What needs to be done
Word for word, copy out the data below, omitting pictures.

*** Given records ***

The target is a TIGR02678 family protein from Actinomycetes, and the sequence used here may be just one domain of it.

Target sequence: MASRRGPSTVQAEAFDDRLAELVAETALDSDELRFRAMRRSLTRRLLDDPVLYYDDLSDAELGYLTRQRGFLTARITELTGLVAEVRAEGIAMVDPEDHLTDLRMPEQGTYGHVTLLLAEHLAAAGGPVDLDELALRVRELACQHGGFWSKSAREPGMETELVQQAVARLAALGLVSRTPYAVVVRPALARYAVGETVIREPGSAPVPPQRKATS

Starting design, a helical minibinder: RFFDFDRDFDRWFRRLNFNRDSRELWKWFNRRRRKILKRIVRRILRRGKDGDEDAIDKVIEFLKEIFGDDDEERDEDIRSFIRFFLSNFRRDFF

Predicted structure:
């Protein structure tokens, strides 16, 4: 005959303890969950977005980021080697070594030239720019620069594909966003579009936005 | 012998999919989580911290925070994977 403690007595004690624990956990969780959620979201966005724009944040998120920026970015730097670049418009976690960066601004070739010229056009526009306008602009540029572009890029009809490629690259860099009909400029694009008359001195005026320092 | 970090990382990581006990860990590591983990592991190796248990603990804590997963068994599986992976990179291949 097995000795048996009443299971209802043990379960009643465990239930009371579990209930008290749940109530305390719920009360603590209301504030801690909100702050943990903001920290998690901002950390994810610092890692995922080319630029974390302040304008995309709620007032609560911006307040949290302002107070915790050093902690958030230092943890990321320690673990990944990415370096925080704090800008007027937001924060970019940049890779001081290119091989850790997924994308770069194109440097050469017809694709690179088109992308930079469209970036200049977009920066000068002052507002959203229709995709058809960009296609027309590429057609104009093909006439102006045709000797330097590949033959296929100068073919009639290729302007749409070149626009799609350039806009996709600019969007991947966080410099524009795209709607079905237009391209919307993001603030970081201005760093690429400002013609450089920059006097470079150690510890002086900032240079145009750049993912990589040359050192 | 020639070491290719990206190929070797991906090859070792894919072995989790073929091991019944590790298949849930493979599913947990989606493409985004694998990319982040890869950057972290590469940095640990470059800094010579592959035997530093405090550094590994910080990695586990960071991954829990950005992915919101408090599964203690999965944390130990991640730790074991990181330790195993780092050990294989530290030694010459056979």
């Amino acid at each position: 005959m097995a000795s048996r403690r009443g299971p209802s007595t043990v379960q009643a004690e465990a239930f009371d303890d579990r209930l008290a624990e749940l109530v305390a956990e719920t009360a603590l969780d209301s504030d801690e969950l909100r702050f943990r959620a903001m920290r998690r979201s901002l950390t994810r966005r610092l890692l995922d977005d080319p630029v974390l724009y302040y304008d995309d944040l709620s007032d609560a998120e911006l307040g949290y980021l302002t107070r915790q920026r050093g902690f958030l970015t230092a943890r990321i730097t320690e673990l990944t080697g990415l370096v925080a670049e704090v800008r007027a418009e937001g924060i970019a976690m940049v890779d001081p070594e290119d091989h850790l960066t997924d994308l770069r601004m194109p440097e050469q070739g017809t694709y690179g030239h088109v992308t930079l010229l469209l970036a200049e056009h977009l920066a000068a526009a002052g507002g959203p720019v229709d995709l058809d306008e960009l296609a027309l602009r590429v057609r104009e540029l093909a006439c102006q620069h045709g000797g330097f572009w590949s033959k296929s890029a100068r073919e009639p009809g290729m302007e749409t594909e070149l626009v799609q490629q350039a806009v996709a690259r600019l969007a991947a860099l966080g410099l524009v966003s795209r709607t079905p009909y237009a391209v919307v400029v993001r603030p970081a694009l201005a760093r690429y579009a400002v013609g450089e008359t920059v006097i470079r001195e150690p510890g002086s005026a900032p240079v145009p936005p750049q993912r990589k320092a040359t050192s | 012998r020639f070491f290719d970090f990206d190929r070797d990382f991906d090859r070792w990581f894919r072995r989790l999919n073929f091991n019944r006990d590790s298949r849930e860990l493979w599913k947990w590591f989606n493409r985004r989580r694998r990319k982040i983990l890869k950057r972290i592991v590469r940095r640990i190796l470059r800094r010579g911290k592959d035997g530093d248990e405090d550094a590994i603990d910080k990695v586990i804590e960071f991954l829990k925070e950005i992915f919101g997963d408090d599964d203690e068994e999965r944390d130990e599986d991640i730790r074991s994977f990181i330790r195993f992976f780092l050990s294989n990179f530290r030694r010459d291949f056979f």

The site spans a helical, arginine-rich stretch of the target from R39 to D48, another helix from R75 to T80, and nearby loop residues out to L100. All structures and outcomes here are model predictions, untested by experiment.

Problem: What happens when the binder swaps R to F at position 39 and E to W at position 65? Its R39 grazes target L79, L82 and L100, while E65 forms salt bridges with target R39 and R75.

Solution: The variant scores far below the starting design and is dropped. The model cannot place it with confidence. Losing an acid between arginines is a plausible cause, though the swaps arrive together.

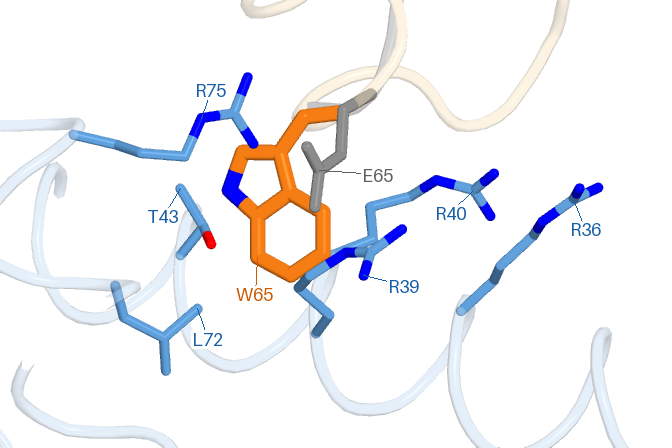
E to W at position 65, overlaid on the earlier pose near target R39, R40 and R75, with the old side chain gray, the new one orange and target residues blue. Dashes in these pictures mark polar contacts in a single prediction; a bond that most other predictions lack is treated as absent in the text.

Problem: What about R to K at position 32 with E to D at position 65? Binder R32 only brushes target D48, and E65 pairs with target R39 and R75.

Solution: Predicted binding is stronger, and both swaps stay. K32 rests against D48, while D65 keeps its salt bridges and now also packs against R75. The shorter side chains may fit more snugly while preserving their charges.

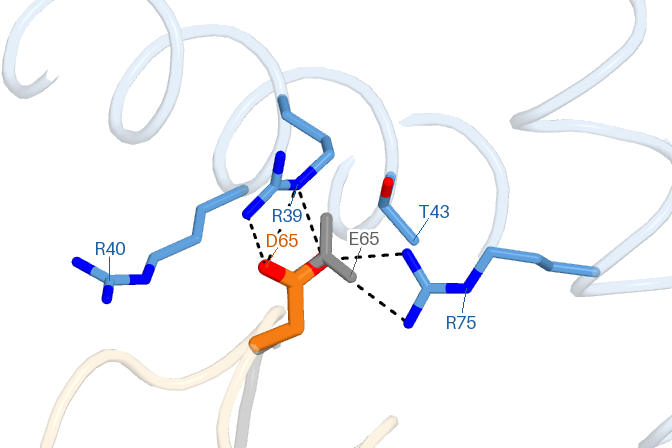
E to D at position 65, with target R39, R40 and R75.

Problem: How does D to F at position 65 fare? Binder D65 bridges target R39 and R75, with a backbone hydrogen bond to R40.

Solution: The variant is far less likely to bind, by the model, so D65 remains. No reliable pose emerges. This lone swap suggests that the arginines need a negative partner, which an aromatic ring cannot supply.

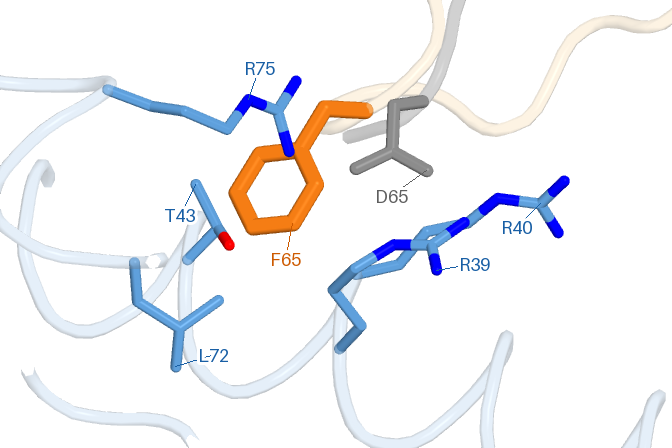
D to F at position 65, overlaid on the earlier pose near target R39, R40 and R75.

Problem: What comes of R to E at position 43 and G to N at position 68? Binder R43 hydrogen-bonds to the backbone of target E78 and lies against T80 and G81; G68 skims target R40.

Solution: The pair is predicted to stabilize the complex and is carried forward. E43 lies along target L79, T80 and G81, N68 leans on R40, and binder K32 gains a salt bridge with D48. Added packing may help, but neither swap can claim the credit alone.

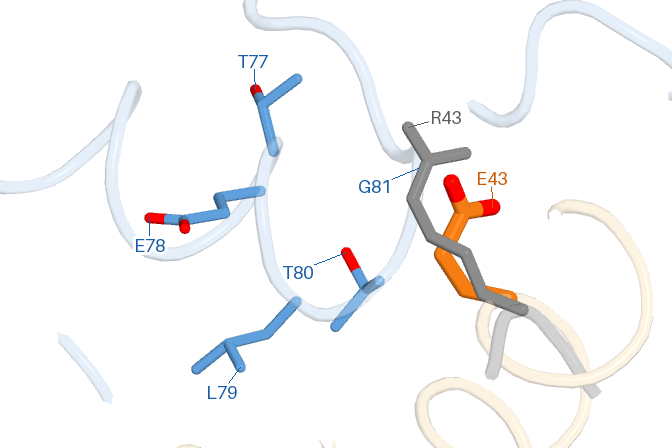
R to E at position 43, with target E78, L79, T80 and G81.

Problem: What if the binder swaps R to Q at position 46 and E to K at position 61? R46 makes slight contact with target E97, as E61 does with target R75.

*** End of Given records ***

Expected answer
The target is a TIGR02678 family protein from Actinomycetes, and the sequence used here may be just one domain of it.

Target sequence: MASRRGPSTVQAEAFDDRLAELVAETALDSDELRFRAMRRSLTRRLLDDPVLYYDDLSDAELGYLTRQRGFLTARITELTGLVAEVRAEGIAMVDPEDHLTDLRMPEQGTYGHVTLLLAEHLAAAGGPVDLDELALRVRELACQHGGFWSKSAREPGMETELVQQAVARLAALGLVSRTPYAVVVRPALARYAVGETVIREPGSAPVPPQRKATS

Starting design, a helical minibinder: RFFDFDRDFDRWFRRLNFNRDSRELWKWFNRRRRKILKRIVRRILRRGKDGDEDAIDKVIEFLKEIFGDDDEERDEDIRSFIRFFLSNFRRDFF

Predicted structure:
């Protein structure tokens, strides 16, 4: 005959303890969950977005980021080697070594030239720019620069594909966003579009936005 | 012998999919989580911290925070994977 403690007595004690624990956990969780959620979201966005724009944040998120920026970015730097670049418009976690960066601004070739010229056009526009306008602009540029572009890029009809490629690259860099009909400029694009008359001195005026320092 | 970090990382990581006990860990590591983990592991190796248990603990804590997963068994599986992976990179291949 097995000795048996009443299971209802043990379960009643465990239930009371579990209930008290749940109530305390719920009360603590209301504030801690909100702050943990903001920290998690901002950390994810610092890692995922080319630029974390302040304008995309709620007032609560911006307040949290302002107070915790050093902690958030230092943890990321320690673990990944990415370096925080704090800008007027937001924060970019940049890779001081290119091989850790997924994308770069194109440097050469017809694709690179088109992308930079469209970036200049977009920066000068002052507002959203229709995709058809960009296609027309590429057609104009093909006439102006045709000797330097590949033959296929100068073919009639290729302007749409070149626009799609350039806009996709600019969007991947966080410099524009795209709607079905237009391209919307993001603030970081201005760093690429400002013609450089920059006097470079150690510890002086900032240079145009750049993912990589040359050192 | 020639070491290719990206190929070797991906090859070792894919072995989790073929091991019944590790298949849930493979599913947990989606493409985004694998990319982040890869950057972290590469940095640990470059800094010579592959035997530093405090550094590994910080990695586990960071991954829990950005992915919101408090599964203690999965944390130990991640730790074991990181330790195993780092050990294989530290030694010459056979």
């Amino acid at each position: 005959m097995a000795s048996r403690r009443g299971p209802s007595t043990v379960q009643a004690e465990a239930f009371d303890d579990r209930l008290a624990e749940l109530v305390a956990e719920t009360a603590l969780d209301s504030d801690e969950l909100r702050f943990r959620a903001m920290r998690r979201s901002l950390t994810r966005r610092l890692l995922d977005d080319p630029v974390l724009y302040y304008d995309d944040l709620s007032d609560a998120e911006l307040g949290y980021l302002t107070r915790q920026r050093g902690f958030l970015t230092a943890r990321i730097t320690e673990l990944t080697g990415l370096v925080a670049e704090v800008r007027a418009e937001g924060i970019a976690m940049v890779d001081p070594e290119d091989h850790l960066t997924d994308l770069r601004m194109p440097e050469q070739g017809t694709y690179g030239h088109v992308t930079l010229l469209l970036a200049e056009h977009l920066a000068a526009a002052g507002g959203p720019v229709d995709l058809d306008e960009l296609a027309l602009r590429v057609r104009e540029l093909a006439c102006q620069h045709g000797g330097f572009w590949s033959k296929s890029a100068r073919e009639p009809g290729m302007e749409t594909e070149l626009v799609q490629q350039a806009v996709a690259r600019l969007a991947a860099l966080g410099l524009v966003s795209r709607t079905p009909y237009a391209v919307v400029v993001r603030p970081a694009l201005a760093r690429y579009a400002v013609g450089e008359t920059v006097i470079r001195e150690p510890g002086s005026a900032p240079v145009p936005p750049q993912r990589k320092a040359t050192s | 012998r020639f070491f290719d970090f990206d190929r070797d990382f991906d090859r070792w990581f894919r072995r989790l999919n073929f091991n019944r006990d590790s298949r849930e860990l493979w599913k947990w590591f989606n493409r985004r989580r694998r990319k982040i983990l890869k950057r972290i592991v590469r940095r640990i190796l470059r800094r010579g911290k592959d035997g530093d248990e405090d550094a590994i603990d910080k990695v586990i804590e960071f991954l829990k925070e950005i992915f919101g997963d408090d599964d203690e068994e999965r944390d130990e599986d991640i730790r074991s994977f990181i330790r195993f992976f780092l050990s294989n990179f530290r030694r010459d291949f056979f």

The site spans a helical, arginine-rich stretch of the target from R39 to D48, another helix from R75 to T80, and nearby loop residues out to L100. All structures and outcomes here are model predictions, untested by experiment.

Problem: What happens when the binder swaps R to F at position 39 and E to W at position 65? Its R39 grazes target L79, L82 and L100, while E65 forms salt bridges with target R39 and R75.

Solution: The variant scores far below the starting design and is dropped. The model cannot place it with confidence. Losing an acid between arginines is a plausible cause, though the swaps arrive together.

E to W at position 65, overlaid on the earlier pose near target R39, R40 and R75, with the old side chain gray, the new one orange and target residues blue. Dashes in these pictures mark polar contacts in a single prediction; a bond that most other predictions lack is treated as absent in the text.

Problem: What about R to K at position 32 with E to D at position 65? Binder R32 only brushes target D48, and E65 pairs with target R39 and R75.

Solution: Predicted binding is stronger, and both swaps stay. K32 rests against D48, while D65 keeps its salt bridges and now also packs against R75. The shorter side chains may fit more snugly while preserving their charges.

E to D at position 65, with target R39, R40 and R75.

Problem: How does D to F at position 65 fare? Binder D65 bridges target R39 and R75, with a backbone hydrogen bond to R40.

Solution: The variant is far less likely to bind, by the model, so D65 remains. No reliable pose emerges. This lone swap suggests that the arginines need a negative partner, which an aromatic ring cannot supply.

D to F at position 65, overlaid on the earlier pose near target R39, R40 and R75.

Problem: What comes of R to E at position 43 and G to N at position 68? Binder R43 hydrogen-bonds to the backbone of target E78 and lies against T80 and G81; G68 skims target R40.

Solution: The pair is predicted to stabilize the complex and is carried forward. E43 lies along target L79, T80 and G81, N68 leans on R40, and binder K32 gains a salt bridge with D48. Added packing may help, but neither swap can claim the credit alone.

R to E at position 43, with target E78, L79, T80 and G81.

Problem: What if the binder swaps R to Q at position 46 and E to K at position 61? R46 makes slight contact with target E97, as E61 does with target R75.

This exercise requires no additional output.